1. What is the right balance between capital formation and investor protection?
This is probably the most difficult question in front of policymakers, not just in Canada but everywhere. It inevitably leads to friction between industry and investor advocates because they believe they have opposing needs, which just isn’t true. I think part of the problem is that we’re so entrenched in talking about this issue as a “balance”. That approach inevitably leads to administrative overburden and red tape creation through constant regulatory stacking. We should instead be focusing on the complementary nature of capital formation and investor protection mandates toward their shared goal of economic growth. How do our capital formation policies improve investor protection and how do our investor protection policies result in capital formation? To use a biological analogy, we need to be evaluating these objectives from the perspective of mutualism instead of parasitism.
The theory behind this is that highly efficient capital formation markets will naturally generate investor protection because they create a competitive environment where the best companies will come to raise capital with the lowest amount of regulatory cost drag on their actual business objectives. At the same time, properly constructed investor protection regimes will guard the market from bad actors, which ultimately attracts good issuers seeking to raise capital because they’re sheltered from situations where investors lose faith or trust in the system and refuse to participate.
2. When is a company too big to be private and too small to be public?
A company is too big to be private if continuing to be private is detrimental to its success and a company is too small to be public if becoming public is detrimental to its success. I know this is a lazy answer, but the markets generally need to stop looking at “public” vs. “private” as fixed points on a linear scale. It will always come down to the nature of the enterprise itself and recognizing that “public” and “private” regimes are tools to create strength within the business rather than goalposts to be blindly pursued. Obviously, there are common themes that will influence each company’s decision: regulatory cost and burden, access to capital and market-determined liquidity all play into this decision, but it requires unique analysis for each enterprise. There are multi-billion dollar private companies and funds that won’t ever entertain going public because the cost-benefit analysis just doesn’t make sense for them or their investors. At the same time, there are million-dollar private companies that would be better served by entering public market environments to establish their market values and utilize market sentiment to fund future growth.
3. What affect do you see greater interest rates having on capital raising in the Private Markets?
I will leave it to financial analysts far smarter than I am to really dive into this question, but one area I’m very interested to see the impact is in private mortgage lending. Historically, private mortgage investment entities like MICS or lending trusts were very popular in the private markets because they offered a strong yield and relatively secured balance sheets to support those distributions.
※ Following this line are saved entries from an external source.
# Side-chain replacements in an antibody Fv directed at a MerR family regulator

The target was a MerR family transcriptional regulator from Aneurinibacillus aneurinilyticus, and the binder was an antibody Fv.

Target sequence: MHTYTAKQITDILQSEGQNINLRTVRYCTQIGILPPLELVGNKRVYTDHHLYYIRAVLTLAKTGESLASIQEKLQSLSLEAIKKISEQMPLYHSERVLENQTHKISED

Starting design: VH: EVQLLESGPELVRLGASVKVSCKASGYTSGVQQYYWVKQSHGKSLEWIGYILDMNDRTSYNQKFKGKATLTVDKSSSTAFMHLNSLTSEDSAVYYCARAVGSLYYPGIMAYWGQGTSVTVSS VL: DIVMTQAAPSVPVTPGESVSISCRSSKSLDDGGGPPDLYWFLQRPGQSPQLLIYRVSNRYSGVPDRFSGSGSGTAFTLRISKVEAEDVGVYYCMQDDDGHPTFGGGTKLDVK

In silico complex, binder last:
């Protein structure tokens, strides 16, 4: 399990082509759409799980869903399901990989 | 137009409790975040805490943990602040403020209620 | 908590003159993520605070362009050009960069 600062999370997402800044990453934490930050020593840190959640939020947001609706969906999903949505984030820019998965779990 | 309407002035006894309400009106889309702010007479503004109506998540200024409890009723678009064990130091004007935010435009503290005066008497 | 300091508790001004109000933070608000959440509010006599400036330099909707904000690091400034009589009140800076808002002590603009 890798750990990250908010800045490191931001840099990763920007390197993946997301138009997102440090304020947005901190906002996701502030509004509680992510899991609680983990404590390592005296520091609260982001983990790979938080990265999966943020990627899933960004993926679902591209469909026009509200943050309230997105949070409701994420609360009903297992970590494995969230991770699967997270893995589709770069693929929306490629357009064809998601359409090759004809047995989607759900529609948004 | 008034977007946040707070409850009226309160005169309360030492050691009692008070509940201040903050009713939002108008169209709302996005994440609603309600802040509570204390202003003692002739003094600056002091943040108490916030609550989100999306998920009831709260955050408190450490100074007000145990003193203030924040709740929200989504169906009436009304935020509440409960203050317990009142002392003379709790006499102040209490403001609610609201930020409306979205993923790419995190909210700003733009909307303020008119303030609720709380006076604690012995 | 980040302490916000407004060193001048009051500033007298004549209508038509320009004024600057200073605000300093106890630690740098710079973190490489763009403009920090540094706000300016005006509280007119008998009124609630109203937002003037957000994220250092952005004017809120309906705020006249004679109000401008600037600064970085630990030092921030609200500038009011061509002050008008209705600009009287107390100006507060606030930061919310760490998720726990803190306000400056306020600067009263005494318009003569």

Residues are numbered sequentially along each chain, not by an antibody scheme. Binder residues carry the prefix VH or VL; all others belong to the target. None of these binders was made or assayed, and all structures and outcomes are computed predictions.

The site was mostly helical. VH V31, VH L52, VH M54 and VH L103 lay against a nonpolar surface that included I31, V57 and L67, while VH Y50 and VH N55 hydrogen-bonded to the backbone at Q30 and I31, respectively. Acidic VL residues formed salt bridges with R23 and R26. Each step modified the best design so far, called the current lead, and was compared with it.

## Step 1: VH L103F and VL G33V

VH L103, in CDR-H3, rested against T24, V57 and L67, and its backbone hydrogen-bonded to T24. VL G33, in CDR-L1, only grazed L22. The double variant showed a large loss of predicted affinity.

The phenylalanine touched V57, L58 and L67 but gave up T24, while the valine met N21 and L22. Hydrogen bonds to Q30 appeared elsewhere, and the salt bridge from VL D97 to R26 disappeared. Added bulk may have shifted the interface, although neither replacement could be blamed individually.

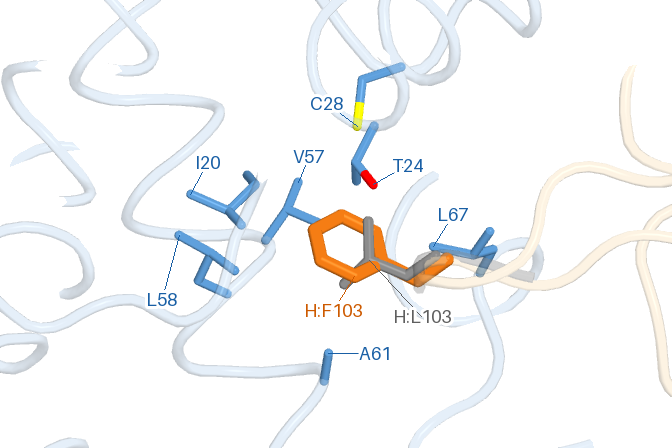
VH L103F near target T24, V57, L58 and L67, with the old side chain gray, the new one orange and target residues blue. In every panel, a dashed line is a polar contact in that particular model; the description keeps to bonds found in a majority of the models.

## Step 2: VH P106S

Unfortunately for them, the last 10 years of “free money” interest rates created an environment where they struggled to compete and were forced to lower their yields significantly or take on disproportionate risk by dealing with deep subprime borrowers or high loan-to-value ratios. With fixed-rate mortgage rates for prime borrowers now in around 6% per year, private mortgage lenders are again entering an economic environment where they can lend to near-prime and sub-prime borrowers at rates that create attractive yields for their investors. When you couple this with other regulatory impacts like the mortgage stress test that only applies to federally regulated lenders, I think we will see an environment where the risk-return profile of private mortgage investment entities become very attractive again.